Top Pension Plans and Retirement Savings Options for Seniors
After retirement, managing finances without a regular income can be quite a challenge. In such instances, pension plans can act as a safety net for seniors. A pension plan is a financial tool that ensures that seniors have guaranteed incomes even after retiring. To further add to the convenience, there are various pension plan options for seniors, offering financial assurance regardless of their age, helping them enjoy peace of mind during their golden years.
1. Defined Contribution Plans
While not all employers in the country offer pension contributions to their employees, there are some who do. One of the most common employer-offered retirement plans is the defined contribution (DC) plan. In this type of plan, an employee needs to contribute some of their income during employment towards this plan. Then, in their retirement years, they can withdraw funds from this contribution.
401(k) plans are the most common defined contribution plans that most employers offer. In the case of 401(k)s, employees are given two options— they can either contribute tax-free funds and then withdraw funds with tax cuts or contribute funds with tax cuts and withdraw tax-free pension amount. Another major benefit of 401(k)s is that the amount invested in it grows over time, with compounding. So, the longer the money is kept invested, the more it will grow. This can especially benefit seniors over 70 who have invested in 401(k) and have yet to withdraw their amount.
Like 401(k)s, 403(b) plans and 457(b) plans are also DC plans; only 403(b)s are for public schools and charities, and 457(b)s are for employees of state and local governments.
2. Defined Benefit Plans
Yet another type of employer-offered retirement plan is the defined benefit program. The traditional pension system— wherein an employer fully contributes toward their employees’ pension— is a type of defined benefit plan. Here, an individual can begin receiving a fixed monthly income when they retire. Also, these pension plans offer payouts for as long as one lives. So, seniors who are beneficiaries of defined benefit plans can have peace of mind, knowing they will receive a monthly pension at a fixed rate for their whole lifetime.

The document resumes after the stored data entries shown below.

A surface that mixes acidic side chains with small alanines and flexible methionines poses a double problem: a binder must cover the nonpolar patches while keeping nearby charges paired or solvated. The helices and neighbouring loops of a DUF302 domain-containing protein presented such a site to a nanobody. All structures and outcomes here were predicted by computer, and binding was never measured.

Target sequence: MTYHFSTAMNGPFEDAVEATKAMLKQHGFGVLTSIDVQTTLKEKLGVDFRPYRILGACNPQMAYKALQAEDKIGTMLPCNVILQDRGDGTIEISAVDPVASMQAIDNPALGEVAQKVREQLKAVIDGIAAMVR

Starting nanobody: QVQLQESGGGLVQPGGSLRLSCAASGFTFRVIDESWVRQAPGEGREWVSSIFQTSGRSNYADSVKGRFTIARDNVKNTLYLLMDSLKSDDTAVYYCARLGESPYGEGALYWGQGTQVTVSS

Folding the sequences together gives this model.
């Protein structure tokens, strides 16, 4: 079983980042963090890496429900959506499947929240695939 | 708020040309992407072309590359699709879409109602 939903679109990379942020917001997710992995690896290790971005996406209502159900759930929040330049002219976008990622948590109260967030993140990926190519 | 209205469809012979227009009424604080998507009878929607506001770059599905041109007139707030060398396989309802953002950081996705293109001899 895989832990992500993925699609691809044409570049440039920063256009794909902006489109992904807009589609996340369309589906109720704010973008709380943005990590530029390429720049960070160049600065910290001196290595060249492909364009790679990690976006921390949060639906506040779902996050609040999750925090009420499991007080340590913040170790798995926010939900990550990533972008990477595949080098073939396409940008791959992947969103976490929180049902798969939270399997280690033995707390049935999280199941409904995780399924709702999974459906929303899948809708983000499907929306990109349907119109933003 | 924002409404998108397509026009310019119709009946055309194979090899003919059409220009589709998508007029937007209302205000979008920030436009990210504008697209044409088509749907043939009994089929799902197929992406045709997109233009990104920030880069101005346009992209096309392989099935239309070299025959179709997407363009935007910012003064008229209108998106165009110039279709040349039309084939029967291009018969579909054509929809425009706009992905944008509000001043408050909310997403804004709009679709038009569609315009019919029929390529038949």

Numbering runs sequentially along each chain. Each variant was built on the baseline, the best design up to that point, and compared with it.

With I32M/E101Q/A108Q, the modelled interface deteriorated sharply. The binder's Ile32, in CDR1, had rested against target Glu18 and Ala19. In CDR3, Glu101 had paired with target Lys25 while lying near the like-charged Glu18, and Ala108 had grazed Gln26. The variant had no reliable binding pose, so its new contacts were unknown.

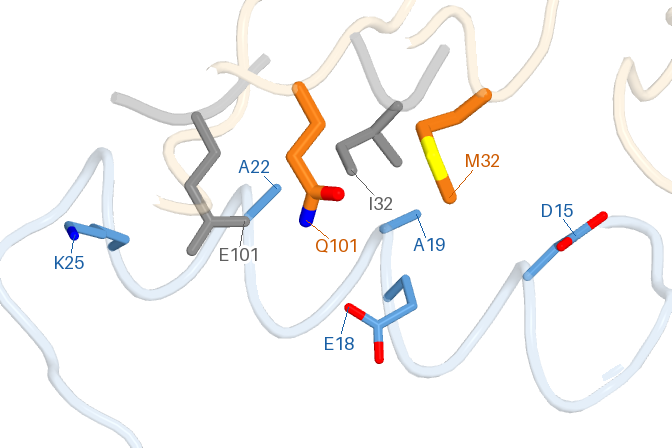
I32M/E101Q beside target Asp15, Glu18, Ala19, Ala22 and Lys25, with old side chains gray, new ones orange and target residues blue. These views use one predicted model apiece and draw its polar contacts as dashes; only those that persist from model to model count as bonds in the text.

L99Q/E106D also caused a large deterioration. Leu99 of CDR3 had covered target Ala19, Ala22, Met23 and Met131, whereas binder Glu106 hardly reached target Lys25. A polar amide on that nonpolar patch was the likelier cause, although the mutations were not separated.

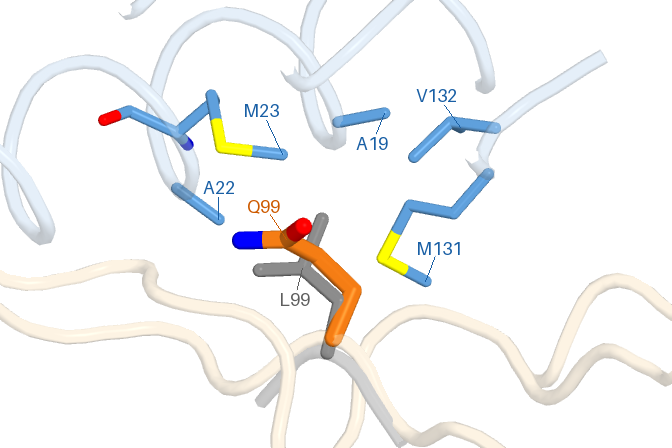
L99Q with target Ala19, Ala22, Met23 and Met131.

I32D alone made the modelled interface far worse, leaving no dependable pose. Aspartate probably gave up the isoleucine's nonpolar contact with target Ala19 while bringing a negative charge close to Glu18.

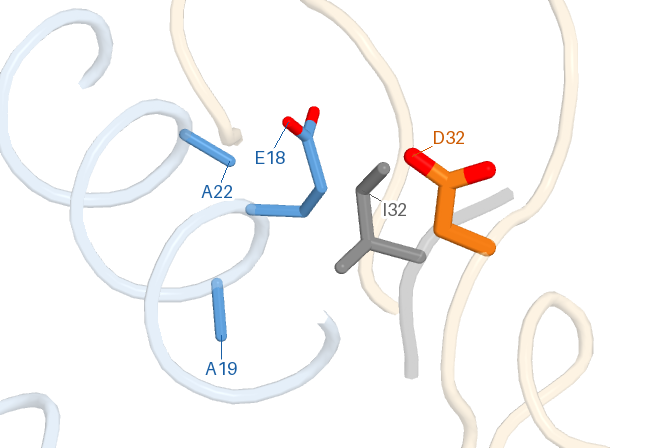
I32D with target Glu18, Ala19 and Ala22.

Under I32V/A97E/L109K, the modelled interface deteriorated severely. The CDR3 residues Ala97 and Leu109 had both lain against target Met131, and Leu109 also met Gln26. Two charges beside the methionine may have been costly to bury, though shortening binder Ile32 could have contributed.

3. Social Security Retirement Insurance Benefits
The Social Security Administration has a special pension program for seniors called the Social Security Retirement Insurance. It works as a traditional pension plan, wherein an individual can receive monthly payouts during retirement years. The amount of those payouts is based on certain factors, such as the person’s income during their employment years, total term of employment, and their Social Security contributions. The Social Security Retirement Insurance Benefits can only be accessed by seniors over 61. Also, seniors would need to apply to begin receiving their monthly payouts. If the seniors wait longer to start receiving their payouts, their payout amount can increase. So, this pension option can be especially beneficial for seniors who have waited till the age of 70 to receive their benefits.

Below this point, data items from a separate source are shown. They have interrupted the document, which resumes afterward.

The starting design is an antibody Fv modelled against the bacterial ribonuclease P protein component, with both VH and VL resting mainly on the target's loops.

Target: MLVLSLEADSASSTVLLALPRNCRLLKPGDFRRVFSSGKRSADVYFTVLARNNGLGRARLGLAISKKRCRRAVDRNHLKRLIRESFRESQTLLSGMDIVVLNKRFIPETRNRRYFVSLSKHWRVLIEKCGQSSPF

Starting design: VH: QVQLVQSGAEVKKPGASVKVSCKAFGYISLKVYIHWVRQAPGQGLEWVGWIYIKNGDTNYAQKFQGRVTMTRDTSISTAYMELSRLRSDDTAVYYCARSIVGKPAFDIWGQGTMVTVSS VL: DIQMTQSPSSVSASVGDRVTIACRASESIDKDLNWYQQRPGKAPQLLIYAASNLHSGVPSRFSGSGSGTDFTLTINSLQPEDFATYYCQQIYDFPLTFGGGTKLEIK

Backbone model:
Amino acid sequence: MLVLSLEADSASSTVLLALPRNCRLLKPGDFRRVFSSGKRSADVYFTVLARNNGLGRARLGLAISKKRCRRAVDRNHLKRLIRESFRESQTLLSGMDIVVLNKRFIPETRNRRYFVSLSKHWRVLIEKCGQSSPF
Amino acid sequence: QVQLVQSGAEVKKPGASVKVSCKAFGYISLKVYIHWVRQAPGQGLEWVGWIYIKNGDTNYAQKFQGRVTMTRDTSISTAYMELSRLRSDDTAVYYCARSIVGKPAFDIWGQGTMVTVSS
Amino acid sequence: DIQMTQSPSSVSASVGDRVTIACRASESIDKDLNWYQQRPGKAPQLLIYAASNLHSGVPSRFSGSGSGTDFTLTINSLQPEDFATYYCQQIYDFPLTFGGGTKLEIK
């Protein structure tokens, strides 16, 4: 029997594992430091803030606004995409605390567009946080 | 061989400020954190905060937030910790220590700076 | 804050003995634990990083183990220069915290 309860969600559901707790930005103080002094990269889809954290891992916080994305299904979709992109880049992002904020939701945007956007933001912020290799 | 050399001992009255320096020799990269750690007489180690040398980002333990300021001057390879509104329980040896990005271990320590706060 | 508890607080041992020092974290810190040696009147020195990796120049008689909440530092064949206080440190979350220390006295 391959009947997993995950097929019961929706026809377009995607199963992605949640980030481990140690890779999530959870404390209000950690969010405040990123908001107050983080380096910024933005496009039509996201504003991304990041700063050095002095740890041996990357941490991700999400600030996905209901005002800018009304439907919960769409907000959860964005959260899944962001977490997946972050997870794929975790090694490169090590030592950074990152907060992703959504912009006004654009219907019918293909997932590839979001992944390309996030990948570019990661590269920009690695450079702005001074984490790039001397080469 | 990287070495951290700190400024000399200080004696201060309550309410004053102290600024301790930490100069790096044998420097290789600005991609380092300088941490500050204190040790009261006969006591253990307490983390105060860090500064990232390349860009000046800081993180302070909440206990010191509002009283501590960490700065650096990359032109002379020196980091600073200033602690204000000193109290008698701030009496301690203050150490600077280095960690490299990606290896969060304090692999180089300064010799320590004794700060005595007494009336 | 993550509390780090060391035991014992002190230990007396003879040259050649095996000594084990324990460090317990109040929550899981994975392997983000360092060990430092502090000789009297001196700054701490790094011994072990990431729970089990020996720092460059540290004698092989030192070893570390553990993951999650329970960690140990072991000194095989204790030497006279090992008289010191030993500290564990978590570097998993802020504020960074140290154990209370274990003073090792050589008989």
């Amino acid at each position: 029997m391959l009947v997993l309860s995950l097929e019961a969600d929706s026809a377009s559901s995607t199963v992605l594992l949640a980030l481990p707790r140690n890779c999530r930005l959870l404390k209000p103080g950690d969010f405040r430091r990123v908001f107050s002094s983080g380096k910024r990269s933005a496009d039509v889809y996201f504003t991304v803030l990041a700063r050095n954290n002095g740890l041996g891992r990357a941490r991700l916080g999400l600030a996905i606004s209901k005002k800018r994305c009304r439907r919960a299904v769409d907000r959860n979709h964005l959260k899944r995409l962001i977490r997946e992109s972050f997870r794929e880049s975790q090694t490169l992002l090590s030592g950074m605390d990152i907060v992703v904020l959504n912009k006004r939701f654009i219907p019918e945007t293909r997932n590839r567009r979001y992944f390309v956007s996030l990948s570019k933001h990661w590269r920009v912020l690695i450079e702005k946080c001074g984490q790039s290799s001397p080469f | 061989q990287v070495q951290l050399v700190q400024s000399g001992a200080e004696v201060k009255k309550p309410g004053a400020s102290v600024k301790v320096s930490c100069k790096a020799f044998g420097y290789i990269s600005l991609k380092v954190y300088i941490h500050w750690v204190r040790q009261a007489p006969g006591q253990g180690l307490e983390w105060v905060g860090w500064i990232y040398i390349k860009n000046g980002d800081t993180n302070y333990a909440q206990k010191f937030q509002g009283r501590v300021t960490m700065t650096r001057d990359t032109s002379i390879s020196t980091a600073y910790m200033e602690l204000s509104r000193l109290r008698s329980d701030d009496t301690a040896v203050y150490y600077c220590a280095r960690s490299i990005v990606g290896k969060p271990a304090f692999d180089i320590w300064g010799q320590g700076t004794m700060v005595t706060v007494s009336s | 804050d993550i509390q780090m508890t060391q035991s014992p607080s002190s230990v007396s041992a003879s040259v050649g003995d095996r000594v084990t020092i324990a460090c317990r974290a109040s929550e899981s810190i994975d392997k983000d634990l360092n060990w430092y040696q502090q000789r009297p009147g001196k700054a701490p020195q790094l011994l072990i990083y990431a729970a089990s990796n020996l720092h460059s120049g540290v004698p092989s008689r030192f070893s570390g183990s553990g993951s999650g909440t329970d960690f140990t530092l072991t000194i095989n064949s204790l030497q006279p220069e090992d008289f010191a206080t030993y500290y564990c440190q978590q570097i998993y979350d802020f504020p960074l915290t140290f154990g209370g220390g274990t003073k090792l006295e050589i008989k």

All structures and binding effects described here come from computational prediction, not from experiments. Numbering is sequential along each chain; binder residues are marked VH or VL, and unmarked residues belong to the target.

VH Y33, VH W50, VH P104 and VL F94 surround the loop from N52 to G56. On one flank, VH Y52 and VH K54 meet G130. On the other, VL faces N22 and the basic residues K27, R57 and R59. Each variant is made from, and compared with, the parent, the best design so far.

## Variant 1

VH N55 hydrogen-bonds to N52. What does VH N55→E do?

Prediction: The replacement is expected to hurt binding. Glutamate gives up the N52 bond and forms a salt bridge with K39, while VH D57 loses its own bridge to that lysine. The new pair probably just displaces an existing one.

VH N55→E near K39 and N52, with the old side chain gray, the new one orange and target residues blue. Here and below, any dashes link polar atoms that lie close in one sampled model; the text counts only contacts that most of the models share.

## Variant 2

4. Guaranteed Income Annuities
Besides employer-offered and state-funded pension options, individuals also have the option of creating their own retirement planning system. This option is called a guaranteed income annuity, which is basically a contract sold by an insurance company. As a part of this contract, an individual must pay a particular amount to the insurer, based on which the company will then provide monthly payouts to the individual. These payouts can begin whenever the individual requires them. So, if one has invested in a guaranteed income annuity, it can work as one’s pension plan during their senior years. The only catch with these payouts is that, unlike its alternatives, they are a form of taxable income.

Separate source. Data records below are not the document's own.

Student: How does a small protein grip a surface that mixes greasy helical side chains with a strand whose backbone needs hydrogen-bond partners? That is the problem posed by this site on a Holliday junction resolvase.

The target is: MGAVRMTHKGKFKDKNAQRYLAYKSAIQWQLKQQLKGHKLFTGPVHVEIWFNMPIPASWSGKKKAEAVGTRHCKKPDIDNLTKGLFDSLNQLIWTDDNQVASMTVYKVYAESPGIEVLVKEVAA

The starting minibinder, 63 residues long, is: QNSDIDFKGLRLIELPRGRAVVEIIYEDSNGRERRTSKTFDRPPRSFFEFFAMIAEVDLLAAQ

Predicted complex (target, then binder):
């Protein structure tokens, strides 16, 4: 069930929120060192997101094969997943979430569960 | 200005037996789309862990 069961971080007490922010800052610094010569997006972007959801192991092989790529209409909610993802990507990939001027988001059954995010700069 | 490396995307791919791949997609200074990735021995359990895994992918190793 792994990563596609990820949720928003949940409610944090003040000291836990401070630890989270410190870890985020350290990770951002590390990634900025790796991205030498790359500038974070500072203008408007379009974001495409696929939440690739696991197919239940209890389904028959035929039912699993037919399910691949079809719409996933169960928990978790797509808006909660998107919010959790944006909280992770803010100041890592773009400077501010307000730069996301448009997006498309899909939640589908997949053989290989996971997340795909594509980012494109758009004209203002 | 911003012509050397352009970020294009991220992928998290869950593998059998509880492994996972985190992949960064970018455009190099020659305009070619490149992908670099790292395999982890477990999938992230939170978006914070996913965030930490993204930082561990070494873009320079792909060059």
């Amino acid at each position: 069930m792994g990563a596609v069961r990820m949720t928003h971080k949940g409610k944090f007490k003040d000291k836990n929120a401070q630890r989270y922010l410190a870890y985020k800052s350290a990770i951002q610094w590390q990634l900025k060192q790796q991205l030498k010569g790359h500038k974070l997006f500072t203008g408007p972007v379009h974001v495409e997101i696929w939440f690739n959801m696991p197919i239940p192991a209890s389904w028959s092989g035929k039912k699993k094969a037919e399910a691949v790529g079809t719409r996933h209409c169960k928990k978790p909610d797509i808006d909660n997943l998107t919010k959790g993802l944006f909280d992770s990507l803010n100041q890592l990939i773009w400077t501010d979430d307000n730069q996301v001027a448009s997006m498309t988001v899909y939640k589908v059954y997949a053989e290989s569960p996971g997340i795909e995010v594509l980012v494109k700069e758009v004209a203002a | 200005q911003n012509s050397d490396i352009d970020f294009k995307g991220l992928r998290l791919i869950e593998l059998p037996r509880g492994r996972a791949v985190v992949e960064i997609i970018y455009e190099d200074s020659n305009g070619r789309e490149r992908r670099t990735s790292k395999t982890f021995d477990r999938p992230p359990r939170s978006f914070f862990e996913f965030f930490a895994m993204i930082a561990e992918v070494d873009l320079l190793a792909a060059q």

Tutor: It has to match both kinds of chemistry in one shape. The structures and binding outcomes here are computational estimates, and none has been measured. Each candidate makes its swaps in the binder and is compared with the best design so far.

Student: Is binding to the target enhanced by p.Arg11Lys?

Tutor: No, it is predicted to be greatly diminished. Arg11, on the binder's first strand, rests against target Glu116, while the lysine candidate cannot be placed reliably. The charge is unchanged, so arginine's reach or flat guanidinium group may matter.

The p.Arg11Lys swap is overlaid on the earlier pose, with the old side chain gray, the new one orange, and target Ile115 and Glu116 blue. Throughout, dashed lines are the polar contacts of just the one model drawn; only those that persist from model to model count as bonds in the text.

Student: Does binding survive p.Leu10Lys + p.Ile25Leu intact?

5. The Federal Thrift Savings Plan
Also known as TSP, the Thrift Savings Plan is only available to government employees and individuals who have served in the uniformed services. Like the 401(k), the Thrift Savings Plan is also a type of defined contribution plan. This means that to receive monthly pension payouts after retirement, one should make regular contributions to the plan from their paycheck. The organizations also offer automatic deductions from paychecks to employees who wish to be a part of the plan. A great advantage of the Thrift Savings Plan is that employees are offered diversified investment options. This means they can choose where their contributions will be invested, including bond funds, index funds, small-cap funds, etc. So, seniors who have contributed to a Thrift Savings Plan also have the option of receiving monthly payouts through it.
6. IRA
An Individual Retirement Account, or IRA, is a type of retirement plan the federal government offers for seniors. An IRA is a long-term savings account offering tax advantages and growth of the invested funds. So, the amount of money that individuals add to this account can grow over time with the help of investments. By the time they retire, the amount will have grown significantly, which can act as a safety net in their retirement years. Like 401(k)s, IRA too offers two options for contributions and withdrawals. Individuals can choose to pay taxes on the amount they contribute, and their withdrawals will be tax-free (Roth IRA), or they can make tax-deferred contributions and pay taxes from the withdrawn amount (traditional IRA). Since IRAs are designed for the retirement period, they offer withdrawals after the age of 59½ years. Also, because the IRA amount grows over time, this pension option can be especially beneficial to seniors over 70 who are yet to make their withdrawals.